Likewise, there is a developing practice in these cases of addressing every conceivable legal or factual issue, rather than concentrating on the issues that really need to be resolved. As Mrs Justice Parker said in Re PB  EWCOP 14:
“All those who practice in the Court of Protection must appreciate that those who represent the vulnerable who cannot give them capacitous instructions have a particular responsibility to ensure that the arguments addressed are proportionate and relevant to the issues, to the actual facts with which they are dealing rather than the theory, and to have regard to the public purse, court resources and other court users.”
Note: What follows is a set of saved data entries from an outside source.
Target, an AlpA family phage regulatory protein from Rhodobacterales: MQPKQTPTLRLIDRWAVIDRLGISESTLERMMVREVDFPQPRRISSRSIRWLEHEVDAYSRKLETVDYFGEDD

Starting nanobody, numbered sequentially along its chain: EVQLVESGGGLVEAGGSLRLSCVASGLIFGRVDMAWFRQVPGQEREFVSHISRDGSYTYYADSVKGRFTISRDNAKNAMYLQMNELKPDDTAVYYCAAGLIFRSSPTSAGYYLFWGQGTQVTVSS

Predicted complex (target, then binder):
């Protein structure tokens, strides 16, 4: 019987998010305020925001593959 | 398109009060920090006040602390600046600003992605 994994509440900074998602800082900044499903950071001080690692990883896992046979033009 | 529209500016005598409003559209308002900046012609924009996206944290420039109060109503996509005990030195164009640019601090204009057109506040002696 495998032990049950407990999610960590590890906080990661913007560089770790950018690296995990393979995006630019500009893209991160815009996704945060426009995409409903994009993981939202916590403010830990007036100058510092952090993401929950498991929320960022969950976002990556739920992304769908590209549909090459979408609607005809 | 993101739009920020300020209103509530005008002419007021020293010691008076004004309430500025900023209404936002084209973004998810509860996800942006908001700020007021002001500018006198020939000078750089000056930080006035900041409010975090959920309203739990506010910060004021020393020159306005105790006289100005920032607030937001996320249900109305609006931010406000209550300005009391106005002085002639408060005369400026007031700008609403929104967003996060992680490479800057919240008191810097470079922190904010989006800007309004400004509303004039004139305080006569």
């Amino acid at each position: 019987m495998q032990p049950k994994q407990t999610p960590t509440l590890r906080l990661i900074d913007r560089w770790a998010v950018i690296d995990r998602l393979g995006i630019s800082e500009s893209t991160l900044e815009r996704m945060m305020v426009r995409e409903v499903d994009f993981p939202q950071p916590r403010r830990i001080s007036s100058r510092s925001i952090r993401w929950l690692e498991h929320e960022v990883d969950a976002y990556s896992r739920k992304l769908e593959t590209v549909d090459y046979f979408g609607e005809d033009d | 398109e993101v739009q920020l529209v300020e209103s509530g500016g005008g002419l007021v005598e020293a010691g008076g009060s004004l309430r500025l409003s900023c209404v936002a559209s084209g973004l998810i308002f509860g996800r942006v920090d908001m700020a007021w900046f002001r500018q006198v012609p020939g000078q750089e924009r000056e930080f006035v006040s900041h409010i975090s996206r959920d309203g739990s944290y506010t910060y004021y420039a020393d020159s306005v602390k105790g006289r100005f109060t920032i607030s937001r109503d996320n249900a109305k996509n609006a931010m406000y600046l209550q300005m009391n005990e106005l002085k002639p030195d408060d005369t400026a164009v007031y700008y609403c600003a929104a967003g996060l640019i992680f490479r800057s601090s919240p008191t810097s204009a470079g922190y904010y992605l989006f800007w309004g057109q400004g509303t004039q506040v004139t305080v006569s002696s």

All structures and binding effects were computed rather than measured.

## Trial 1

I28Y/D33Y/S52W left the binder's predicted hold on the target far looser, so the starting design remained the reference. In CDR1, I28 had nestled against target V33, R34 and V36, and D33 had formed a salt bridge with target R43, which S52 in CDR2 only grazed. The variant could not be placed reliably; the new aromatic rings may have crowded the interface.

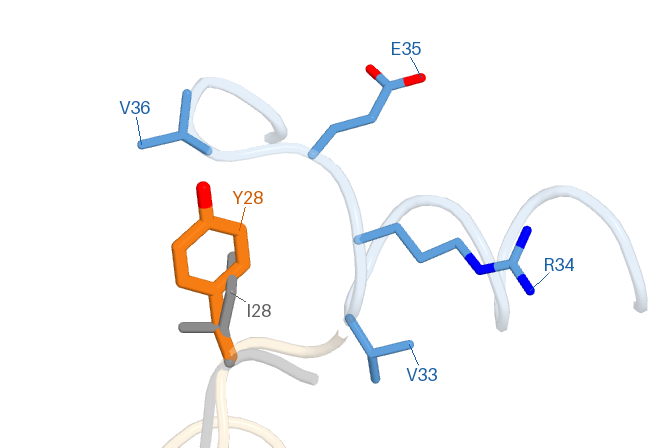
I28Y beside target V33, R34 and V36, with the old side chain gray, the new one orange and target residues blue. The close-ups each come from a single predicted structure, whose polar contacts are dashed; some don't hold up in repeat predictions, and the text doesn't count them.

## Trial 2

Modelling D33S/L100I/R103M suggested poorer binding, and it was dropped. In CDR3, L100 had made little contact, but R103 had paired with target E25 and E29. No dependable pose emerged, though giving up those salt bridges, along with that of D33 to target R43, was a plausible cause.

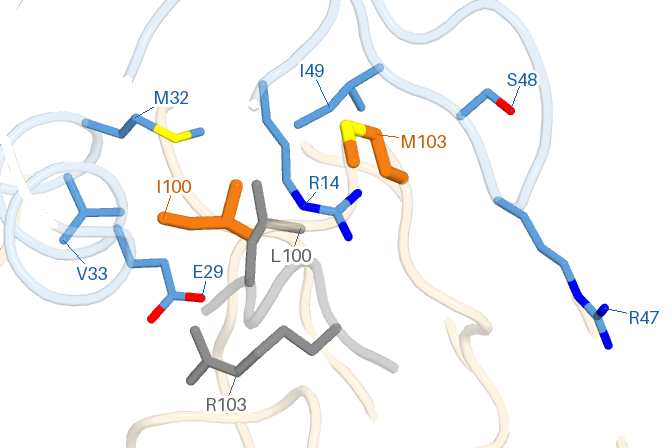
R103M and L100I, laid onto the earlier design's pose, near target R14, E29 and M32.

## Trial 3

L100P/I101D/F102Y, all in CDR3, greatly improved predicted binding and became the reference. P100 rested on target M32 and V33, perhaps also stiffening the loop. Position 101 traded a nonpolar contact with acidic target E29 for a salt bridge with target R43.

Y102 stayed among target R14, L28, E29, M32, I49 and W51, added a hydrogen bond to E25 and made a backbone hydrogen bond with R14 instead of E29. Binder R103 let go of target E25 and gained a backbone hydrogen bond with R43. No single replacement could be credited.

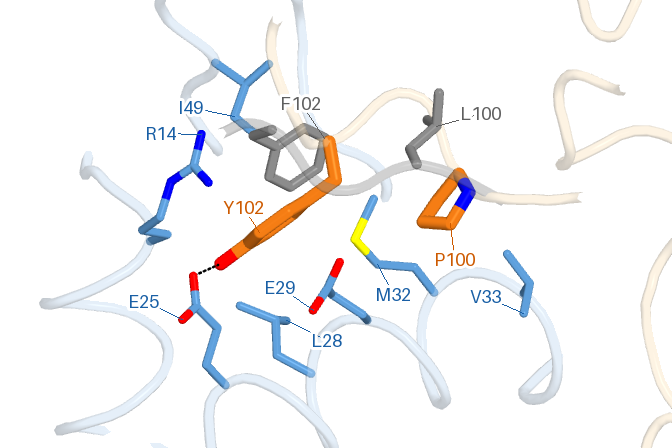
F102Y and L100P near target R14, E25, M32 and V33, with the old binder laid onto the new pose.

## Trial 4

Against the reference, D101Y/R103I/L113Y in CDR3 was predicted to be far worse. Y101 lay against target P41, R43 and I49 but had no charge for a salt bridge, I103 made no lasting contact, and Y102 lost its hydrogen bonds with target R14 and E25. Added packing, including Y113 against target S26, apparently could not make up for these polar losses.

- There is also a tendency for professional co-operation to be dissipated in litigation. This was epitomised in Case A, where the litigation friend’s submission focussed heavily on alleged shortcomings by the local authority, even to the extent that it was accompanied by a dense document entitled “Chronology of Faults”. But despite this, the author had no alternative solution to offer. The role of the litigation friend in representing P’s interests is not merely a passive one, discharged by critiquing other peoples’ efforts. Where he considers it in his client’s interest, he is entitled to research and present any realistic alternatives.
- The problem of excessive costs is not confined to the Court of Protection. In his recent judgment in J v J  EWHC 3654 (Fam). Mr Justice Mostyn referred to the £920,000 spent by a divorcing couple on financial proceedings as “grotesque”. In V v V  EWHC 1190 (Fam), I described the sum of £925,000 spent by a couple who had not even begun their financial proceedings as “absurd”. Yet everyday experience in the High Court, Family Court and Court of Protection shows that these are by no means isolated examples: in some case the costs are even greater. There is a danger that we become habituated to what Mostyn J called “this madness”, and that we admire the problem instead of eliminating it.
- The main responsibility for this situation and its solution must lie with the court, which has the power to control its proceedings.
I hope that if there is going to be a committee or working group on solving some of the problems in the Court of Protection that they can co-opt Mr Justice Peter Jackson and District Judge Eldergill onto it – both of them are extremely sensitive and sensible Judges and the Court of Protection could do a lot worse than have its future steered by them.